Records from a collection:
★ ★ ★ ★ ★ ★ ★
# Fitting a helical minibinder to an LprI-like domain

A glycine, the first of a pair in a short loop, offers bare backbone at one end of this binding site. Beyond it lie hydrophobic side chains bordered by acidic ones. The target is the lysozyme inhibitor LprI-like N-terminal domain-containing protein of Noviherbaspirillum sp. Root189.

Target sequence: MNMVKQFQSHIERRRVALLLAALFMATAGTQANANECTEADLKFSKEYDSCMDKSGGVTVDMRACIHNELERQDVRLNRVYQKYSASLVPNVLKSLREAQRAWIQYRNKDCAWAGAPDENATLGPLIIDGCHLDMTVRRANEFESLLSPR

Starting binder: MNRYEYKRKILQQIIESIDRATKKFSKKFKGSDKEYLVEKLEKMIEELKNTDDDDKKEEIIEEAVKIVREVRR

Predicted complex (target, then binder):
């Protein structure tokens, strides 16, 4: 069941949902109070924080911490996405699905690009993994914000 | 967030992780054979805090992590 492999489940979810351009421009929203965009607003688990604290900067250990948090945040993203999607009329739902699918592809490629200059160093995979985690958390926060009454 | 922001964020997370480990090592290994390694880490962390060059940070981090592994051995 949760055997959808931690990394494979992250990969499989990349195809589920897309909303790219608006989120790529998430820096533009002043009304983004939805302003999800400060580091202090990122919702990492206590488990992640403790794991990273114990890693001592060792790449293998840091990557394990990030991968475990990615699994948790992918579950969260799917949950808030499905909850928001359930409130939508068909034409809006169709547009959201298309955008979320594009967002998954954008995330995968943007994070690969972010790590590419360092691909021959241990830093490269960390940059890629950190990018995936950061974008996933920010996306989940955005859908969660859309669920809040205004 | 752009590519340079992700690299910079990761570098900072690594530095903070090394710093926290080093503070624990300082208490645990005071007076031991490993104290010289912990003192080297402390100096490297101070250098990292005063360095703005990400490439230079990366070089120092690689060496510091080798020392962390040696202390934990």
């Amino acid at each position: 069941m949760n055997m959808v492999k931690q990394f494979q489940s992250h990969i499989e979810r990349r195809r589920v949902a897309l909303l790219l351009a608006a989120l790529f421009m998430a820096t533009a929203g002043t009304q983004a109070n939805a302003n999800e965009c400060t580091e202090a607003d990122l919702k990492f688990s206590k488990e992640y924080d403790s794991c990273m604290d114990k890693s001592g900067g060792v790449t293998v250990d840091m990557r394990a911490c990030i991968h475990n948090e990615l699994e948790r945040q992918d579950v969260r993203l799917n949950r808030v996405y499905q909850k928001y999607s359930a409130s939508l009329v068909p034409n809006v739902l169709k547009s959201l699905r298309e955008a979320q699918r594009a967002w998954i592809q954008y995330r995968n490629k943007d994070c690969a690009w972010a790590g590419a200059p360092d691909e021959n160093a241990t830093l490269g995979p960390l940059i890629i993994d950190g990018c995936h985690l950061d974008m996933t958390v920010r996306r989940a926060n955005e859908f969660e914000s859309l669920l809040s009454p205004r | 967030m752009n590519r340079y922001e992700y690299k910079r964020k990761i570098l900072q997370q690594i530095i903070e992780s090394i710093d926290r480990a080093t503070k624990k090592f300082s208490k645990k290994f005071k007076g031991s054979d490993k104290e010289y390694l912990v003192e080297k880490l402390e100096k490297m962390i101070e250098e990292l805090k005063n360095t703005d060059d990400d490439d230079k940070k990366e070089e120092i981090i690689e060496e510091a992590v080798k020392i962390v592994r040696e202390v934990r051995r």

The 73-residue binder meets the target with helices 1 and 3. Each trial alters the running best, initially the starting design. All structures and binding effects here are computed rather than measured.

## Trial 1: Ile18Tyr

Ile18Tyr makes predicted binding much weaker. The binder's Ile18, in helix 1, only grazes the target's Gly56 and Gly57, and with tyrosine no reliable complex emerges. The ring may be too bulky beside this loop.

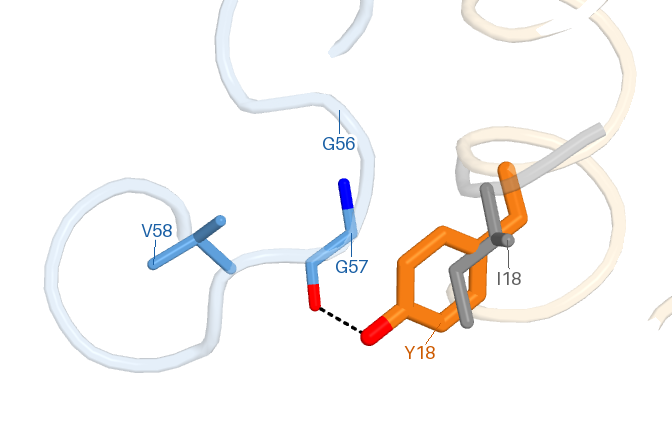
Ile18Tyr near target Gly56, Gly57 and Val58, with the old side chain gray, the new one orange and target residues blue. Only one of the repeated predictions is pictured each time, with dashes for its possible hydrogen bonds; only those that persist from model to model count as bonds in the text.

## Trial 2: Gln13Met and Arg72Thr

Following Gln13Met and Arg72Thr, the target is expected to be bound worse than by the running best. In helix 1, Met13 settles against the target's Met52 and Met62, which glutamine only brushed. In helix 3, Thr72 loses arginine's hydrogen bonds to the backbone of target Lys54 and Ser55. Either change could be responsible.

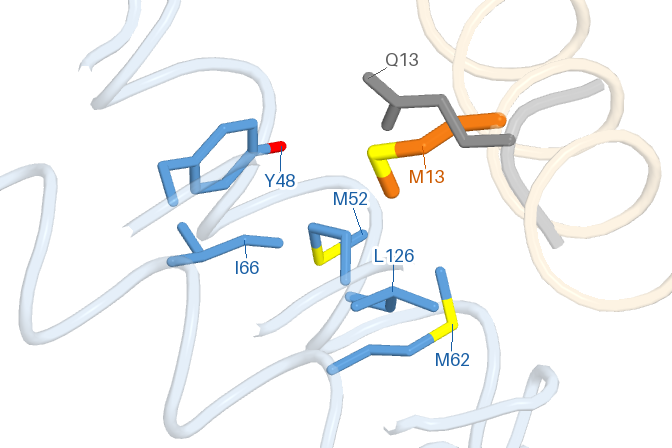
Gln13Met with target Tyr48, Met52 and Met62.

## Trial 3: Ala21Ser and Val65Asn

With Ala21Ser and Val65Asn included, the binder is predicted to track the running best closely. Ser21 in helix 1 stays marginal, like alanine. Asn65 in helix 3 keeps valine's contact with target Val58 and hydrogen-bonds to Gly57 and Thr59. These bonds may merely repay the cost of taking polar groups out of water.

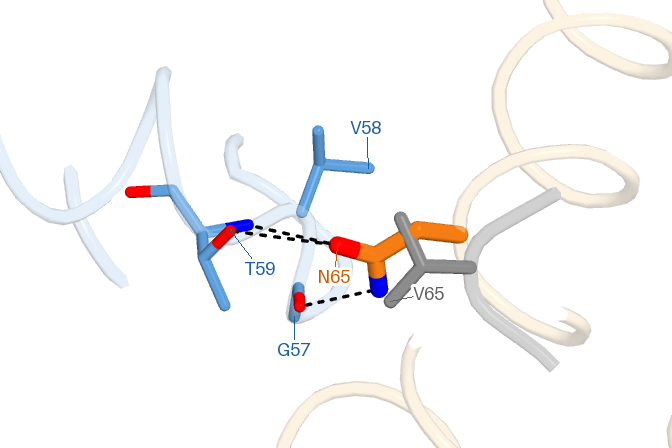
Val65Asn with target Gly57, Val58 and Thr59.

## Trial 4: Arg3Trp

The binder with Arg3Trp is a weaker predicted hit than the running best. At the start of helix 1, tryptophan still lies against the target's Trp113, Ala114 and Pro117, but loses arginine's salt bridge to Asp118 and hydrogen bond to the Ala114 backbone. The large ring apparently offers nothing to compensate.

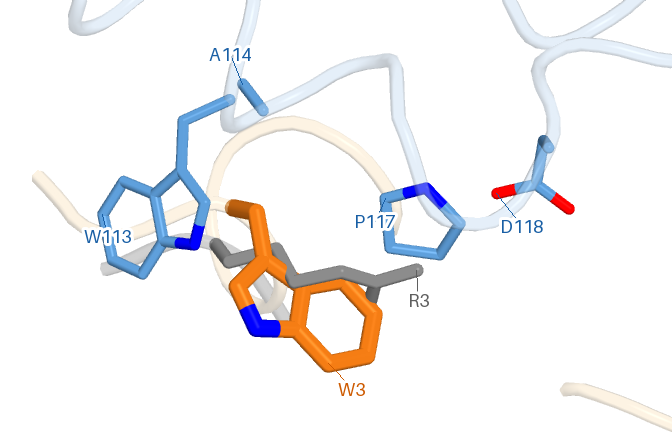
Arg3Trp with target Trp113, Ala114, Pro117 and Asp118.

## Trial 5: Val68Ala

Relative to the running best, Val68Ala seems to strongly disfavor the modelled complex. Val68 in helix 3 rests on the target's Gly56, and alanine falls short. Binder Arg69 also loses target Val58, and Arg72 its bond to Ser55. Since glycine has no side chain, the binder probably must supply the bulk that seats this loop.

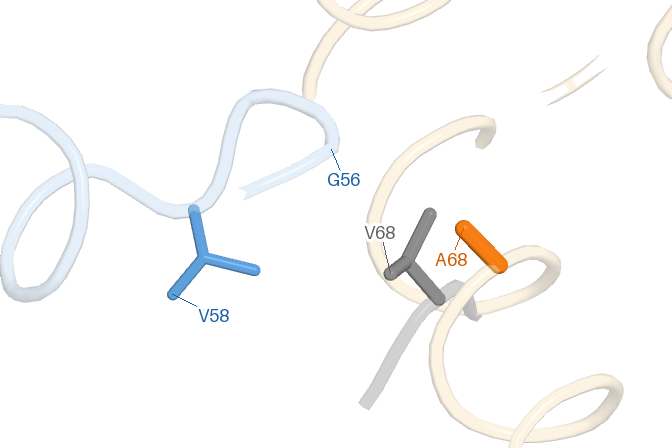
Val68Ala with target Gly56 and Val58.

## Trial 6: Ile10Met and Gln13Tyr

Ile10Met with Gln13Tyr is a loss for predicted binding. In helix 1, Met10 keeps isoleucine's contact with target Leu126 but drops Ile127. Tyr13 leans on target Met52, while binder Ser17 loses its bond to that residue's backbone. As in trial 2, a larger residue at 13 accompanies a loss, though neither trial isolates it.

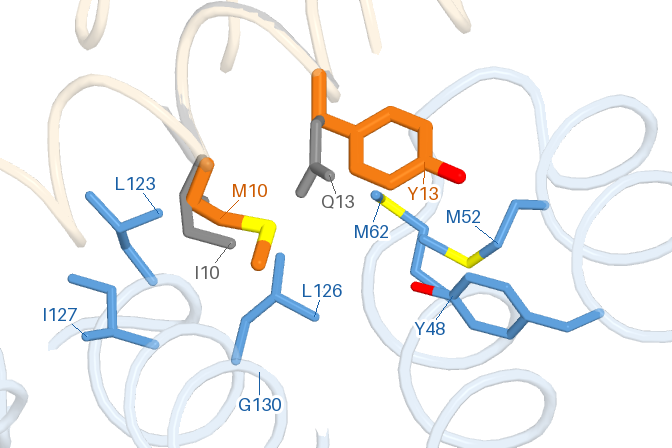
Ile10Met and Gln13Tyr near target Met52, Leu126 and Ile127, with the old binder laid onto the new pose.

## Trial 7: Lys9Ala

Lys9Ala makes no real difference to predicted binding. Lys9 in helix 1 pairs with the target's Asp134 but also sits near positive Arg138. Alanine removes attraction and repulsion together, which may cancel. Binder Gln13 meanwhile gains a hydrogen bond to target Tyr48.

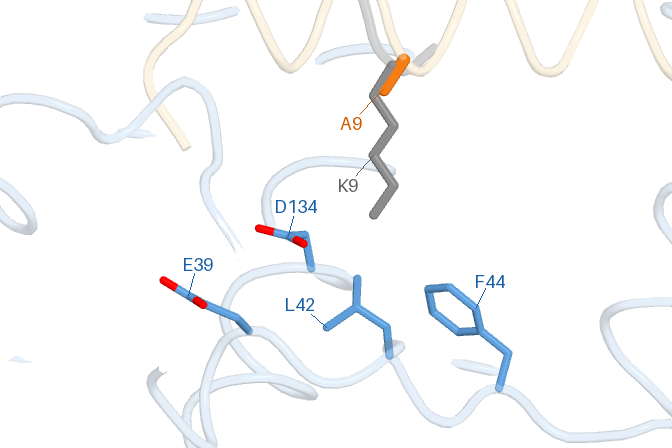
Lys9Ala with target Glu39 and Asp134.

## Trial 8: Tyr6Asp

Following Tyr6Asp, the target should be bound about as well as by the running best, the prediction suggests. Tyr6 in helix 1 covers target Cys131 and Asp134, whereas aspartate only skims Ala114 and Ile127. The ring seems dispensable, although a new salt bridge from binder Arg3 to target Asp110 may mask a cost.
★ ★ ★ ★ ★ ★ ★
Copy all lines of the preceding data that hold the word "cost".

With Ala21Ser and Val65Asn included, the binder is predicted to track the running best closely. Ser21 in helix 1 stays marginal, like alanine. Asn65 in helix 3 keeps valine's contact with target Val58 and hydrogen-bonds to Gly57 and Thr59. These bonds may merely repay the cost of taking polar groups out of water.
Following Tyr6Asp, the target should be bound about as well as by the running best, the prediction suggests. Tyr6 in helix 1 covers target Cys131 and Asp134, whereas aspartate only skims Ala114 and Ile127. The ring seems dispensable, although a new salt bridge from binder Arg3 to target Asp110 may mask a cost.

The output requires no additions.